_Task item_
Each record should be reproduced exactly.
------ Excerpted records ------
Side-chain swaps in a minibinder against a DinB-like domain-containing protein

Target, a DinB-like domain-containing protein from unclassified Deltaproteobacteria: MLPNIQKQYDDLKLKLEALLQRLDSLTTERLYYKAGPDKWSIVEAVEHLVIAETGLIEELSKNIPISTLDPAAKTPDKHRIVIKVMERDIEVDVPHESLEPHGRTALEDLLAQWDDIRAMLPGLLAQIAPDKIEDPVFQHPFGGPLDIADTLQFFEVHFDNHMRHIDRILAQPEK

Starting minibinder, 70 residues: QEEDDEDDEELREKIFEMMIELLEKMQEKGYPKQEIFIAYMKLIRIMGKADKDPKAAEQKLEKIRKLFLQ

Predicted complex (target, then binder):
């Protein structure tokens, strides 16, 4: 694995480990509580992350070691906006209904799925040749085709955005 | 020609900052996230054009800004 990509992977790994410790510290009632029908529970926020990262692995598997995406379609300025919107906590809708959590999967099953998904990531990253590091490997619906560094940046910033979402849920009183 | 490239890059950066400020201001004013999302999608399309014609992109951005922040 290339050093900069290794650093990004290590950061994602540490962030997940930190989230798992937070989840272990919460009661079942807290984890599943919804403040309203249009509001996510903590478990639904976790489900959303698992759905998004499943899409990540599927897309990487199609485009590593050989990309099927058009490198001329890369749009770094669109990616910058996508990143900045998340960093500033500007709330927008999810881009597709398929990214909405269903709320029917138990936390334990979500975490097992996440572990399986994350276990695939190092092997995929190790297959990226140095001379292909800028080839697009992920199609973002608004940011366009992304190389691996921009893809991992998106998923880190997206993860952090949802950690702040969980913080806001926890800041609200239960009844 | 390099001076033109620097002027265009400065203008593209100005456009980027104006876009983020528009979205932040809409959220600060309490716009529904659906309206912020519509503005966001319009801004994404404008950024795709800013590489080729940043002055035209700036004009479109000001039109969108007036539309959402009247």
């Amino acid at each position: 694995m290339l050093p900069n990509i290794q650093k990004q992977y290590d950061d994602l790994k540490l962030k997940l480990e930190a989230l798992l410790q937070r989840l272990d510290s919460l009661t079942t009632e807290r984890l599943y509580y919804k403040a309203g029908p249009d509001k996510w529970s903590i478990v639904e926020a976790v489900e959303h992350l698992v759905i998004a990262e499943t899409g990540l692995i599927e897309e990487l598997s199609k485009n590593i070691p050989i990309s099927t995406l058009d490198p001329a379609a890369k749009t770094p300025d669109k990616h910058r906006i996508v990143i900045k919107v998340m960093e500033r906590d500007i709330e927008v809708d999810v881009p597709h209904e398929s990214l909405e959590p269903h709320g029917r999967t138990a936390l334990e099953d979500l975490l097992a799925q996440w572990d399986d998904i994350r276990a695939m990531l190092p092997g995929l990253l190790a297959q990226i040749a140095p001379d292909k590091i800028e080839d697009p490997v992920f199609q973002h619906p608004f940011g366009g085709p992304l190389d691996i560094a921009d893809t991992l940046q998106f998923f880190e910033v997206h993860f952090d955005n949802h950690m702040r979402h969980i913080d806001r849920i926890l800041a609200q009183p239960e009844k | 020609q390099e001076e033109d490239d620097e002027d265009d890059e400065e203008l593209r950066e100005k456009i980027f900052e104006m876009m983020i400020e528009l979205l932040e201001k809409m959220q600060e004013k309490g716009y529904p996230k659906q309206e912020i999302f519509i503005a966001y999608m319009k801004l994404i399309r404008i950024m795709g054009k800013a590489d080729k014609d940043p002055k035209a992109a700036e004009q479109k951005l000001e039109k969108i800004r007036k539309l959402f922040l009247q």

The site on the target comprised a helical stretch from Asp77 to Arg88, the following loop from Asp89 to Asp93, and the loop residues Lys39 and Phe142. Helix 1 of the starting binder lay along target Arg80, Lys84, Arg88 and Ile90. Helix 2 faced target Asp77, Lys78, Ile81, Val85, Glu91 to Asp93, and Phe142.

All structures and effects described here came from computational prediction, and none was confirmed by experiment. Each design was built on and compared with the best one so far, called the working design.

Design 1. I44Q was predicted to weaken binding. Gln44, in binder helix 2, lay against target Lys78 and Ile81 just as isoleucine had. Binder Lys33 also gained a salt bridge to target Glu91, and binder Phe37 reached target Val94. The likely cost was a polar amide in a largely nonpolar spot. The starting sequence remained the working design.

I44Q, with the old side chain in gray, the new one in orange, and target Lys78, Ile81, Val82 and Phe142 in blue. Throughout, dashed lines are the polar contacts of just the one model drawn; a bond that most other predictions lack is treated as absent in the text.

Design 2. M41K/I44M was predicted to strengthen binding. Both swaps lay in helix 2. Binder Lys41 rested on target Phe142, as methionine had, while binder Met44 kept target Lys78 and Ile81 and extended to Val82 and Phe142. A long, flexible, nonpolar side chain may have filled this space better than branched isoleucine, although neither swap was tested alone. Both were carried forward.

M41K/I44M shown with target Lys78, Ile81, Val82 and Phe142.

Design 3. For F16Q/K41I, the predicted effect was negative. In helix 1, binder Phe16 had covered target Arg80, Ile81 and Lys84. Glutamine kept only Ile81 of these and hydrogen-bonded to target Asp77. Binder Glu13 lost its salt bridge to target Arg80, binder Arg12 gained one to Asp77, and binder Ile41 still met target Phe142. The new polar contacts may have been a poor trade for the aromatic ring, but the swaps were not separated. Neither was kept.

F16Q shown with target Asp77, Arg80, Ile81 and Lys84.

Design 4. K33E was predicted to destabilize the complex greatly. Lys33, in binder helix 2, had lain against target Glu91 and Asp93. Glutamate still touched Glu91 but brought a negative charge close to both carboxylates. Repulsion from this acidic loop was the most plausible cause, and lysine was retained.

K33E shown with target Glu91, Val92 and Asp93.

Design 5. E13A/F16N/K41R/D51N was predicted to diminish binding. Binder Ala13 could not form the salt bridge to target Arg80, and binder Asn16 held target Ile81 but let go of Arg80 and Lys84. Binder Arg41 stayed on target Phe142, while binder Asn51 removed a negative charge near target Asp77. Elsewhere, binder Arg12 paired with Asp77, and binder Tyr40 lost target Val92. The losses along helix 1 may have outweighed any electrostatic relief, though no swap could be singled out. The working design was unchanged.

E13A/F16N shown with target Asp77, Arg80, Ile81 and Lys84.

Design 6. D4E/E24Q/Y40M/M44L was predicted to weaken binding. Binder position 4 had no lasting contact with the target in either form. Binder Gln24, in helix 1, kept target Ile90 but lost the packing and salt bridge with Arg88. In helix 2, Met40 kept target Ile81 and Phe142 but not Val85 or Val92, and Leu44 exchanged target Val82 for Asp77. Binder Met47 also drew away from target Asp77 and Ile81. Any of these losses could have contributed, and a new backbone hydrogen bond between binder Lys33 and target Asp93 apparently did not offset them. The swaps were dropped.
------
_Exercise output_
Side-chain swaps in a minibinder against a DinB-like domain-containing protein

Target, a DinB-like domain-containing protein from unclassified Deltaproteobacteria: MLPNIQKQYDDLKLKLEALLQRLDSLTTERLYYKAGPDKWSIVEAVEHLVIAETGLIEELSKNIPISTLDPAAKTPDKHRIVIKVMERDIEVDVPHESLEPHGRTALEDLLAQWDDIRAMLPGLLAQIAPDKIEDPVFQHPFGGPLDIADTLQFFEVHFDNHMRHIDRILAQPEK

Starting minibinder, 70 residues: QEEDDEDDEELREKIFEMMIELLEKMQEKGYPKQEIFIAYMKLIRIMGKADKDPKAAEQKLEKIRKLFLQ

Predicted complex (target, then binder):
């Protein structure tokens, strides 16, 4: 694995480990509580992350070691906006209904799925040749085709955005 | 020609900052996230054009800004 990509992977790994410790510290009632029908529970926020990262692995598997995406379609300025919107906590809708959590999967099953998904990531990253590091490997619906560094940046910033979402849920009183 | 490239890059950066400020201001004013999302999608399309014609992109951005922040 290339050093900069290794650093990004290590950061994602540490962030997940930190989230798992937070989840272990919460009661079942807290984890599943919804403040309203249009509001996510903590478990639904976790489900959303698992759905998004499943899409990540599927897309990487199609485009590593050989990309099927058009490198001329890369749009770094669109990616910058996508990143900045998340960093500033500007709330927008999810881009597709398929990214909405269903709320029917138990936390334990979500975490097992996440572990399986994350276990695939190092092997995929190790297959990226140095001379292909800028080839697009992920199609973002608004940011366009992304190389691996921009893809991992998106998923880190997206993860952090949802950690702040969980913080806001926890800041609200239960009844 | 390099001076033109620097002027265009400065203008593209100005456009980027104006876009983020528009979205932040809409959220600060309490716009529904659906309206912020519509503005966001319009801004994404404008950024795709800013590489080729940043002055035209700036004009479109000001039109969108007036539309959402009247």
């Amino acid at each position: 694995m290339l050093p900069n990509i290794q650093k990004q992977y290590d950061d994602l790994k540490l962030k997940l480990e930190a989230l798992l410790q937070r989840l272990d510290s919460l009661t079942t009632e807290r984890l599943y509580y919804k403040a309203g029908p249009d509001k996510w529970s903590i478990v639904e926020a976790v489900e959303h992350l698992v759905i998004a990262e499943t899409g990540l692995i599927e897309e990487l598997s199609k485009n590593i070691p050989i990309s099927t995406l058009d490198p001329a379609a890369k749009t770094p300025d669109k990616h910058r906006i996508v990143i900045k919107v998340m960093e500033r906590d500007i709330e927008v809708d999810v881009p597709h209904e398929s990214l909405e959590p269903h709320g029917r999967t138990a936390l334990e099953d979500l975490l097992a799925q996440w572990d399986d998904i994350r276990a695939m990531l190092p092997g995929l990253l190790a297959q990226i040749a140095p001379d292909k590091i800028e080839d697009p490997v992920f199609q973002h619906p608004f940011g366009g085709p992304l190389d691996i560094a921009d893809t991992l940046q998106f998923f880190e910033v997206h993860f952090d955005n949802h950690m702040r979402h969980i913080d806001r849920i926890l800041a609200q009183p239960e009844k | 020609q390099e001076e033109d490239d620097e002027d265009d890059e400065e203008l593209r950066e100005k456009i980027f900052e104006m876009m983020i400020e528009l979205l932040e201001k809409m959220q600060e004013k309490g716009y529904p996230k659906q309206e912020i999302f519509i503005a966001y999608m319009k801004l994404i399309r404008i950024m795709g054009k800013a590489d080729k014609d940043p002055k035209a992109a700036e004009q479109k951005l000001e039109k969108i800004r007036k539309l959402f922040l009247q």

The site on the target comprised a helical stretch from Asp77 to Arg88, the following loop from Asp89 to Asp93, and the loop residues Lys39 and Phe142. Helix 1 of the starting binder lay along target Arg80, Lys84, Arg88 and Ile90. Helix 2 faced target Asp77, Lys78, Ile81, Val85, Glu91 to Asp93, and Phe142.

All structures and effects described here came from computational prediction, and none was confirmed by experiment. Each design was built on and compared with the best one so far, called the working design.

Design 1. I44Q was predicted to weaken binding. Gln44, in binder helix 2, lay against target Lys78 and Ile81 just as isoleucine had. Binder Lys33 also gained a salt bridge to target Glu91, and binder Phe37 reached target Val94. The likely cost was a polar amide in a largely nonpolar spot. The starting sequence remained the working design.

I44Q, with the old side chain in gray, the new one in orange, and target Lys78, Ile81, Val82 and Phe142 in blue. Throughout, dashed lines are the polar contacts of just the one model drawn; a bond that most other predictions lack is treated as absent in the text.

Design 2. M41K/I44M was predicted to strengthen binding. Both swaps lay in helix 2. Binder Lys41 rested on target Phe142, as methionine had, while binder Met44 kept target Lys78 and Ile81 and extended to Val82 and Phe142. A long, flexible, nonpolar side chain may have filled this space better than branched isoleucine, although neither swap was tested alone. Both were carried forward.

M41K/I44M shown with target Lys78, Ile81, Val82 and Phe142.

Design 3. For F16Q/K41I, the predicted effect was negative. In helix 1, binder Phe16 had covered target Arg80, Ile81 and Lys84. Glutamine kept only Ile81 of these and hydrogen-bonded to target Asp77. Binder Glu13 lost its salt bridge to target Arg80, binder Arg12 gained one to Asp77, and binder Ile41 still met target Phe142. The new polar contacts may have been a poor trade for the aromatic ring, but the swaps were not separated. Neither was kept.

F16Q shown with target Asp77, Arg80, Ile81 and Lys84.

Design 4. K33E was predicted to destabilize the complex greatly. Lys33, in binder helix 2, had lain against target Glu91 and Asp93. Glutamate still touched Glu91 but brought a negative charge close to both carboxylates. Repulsion from this acidic loop was the most plausible cause, and lysine was retained.

K33E shown with target Glu91, Val92 and Asp93.

Design 5. E13A/F16N/K41R/D51N was predicted to diminish binding. Binder Ala13 could not form the salt bridge to target Arg80, and binder Asn16 held target Ile81 but let go of Arg80 and Lys84. Binder Arg41 stayed on target Phe142, while binder Asn51 removed a negative charge near target Asp77. Elsewhere, binder Arg12 paired with Asp77, and binder Tyr40 lost target Val92. The losses along helix 1 may have outweighed any electrostatic relief, though no swap could be singled out. The working design was unchanged.

E13A/F16N shown with target Asp77, Arg80, Ile81 and Lys84.

Design 6. D4E/E24Q/Y40M/M44L was predicted to weaken binding. Binder position 4 had no lasting contact with the target in either form. Binder Gln24, in helix 1, kept target Ile90 but lost the packing and salt bridge with Arg88. In helix 2, Met40 kept target Ile81 and Phe142 but not Val85 or Val92, and Leu44 exchanged target Val82 for Asp77. Binder Met47 also drew away from target Asp77 and Ile81. Any of these losses could have contributed, and a new backbone hydrogen bond between binder Lys33 and target Asp93 apparently did not offset them. The swaps were dropped.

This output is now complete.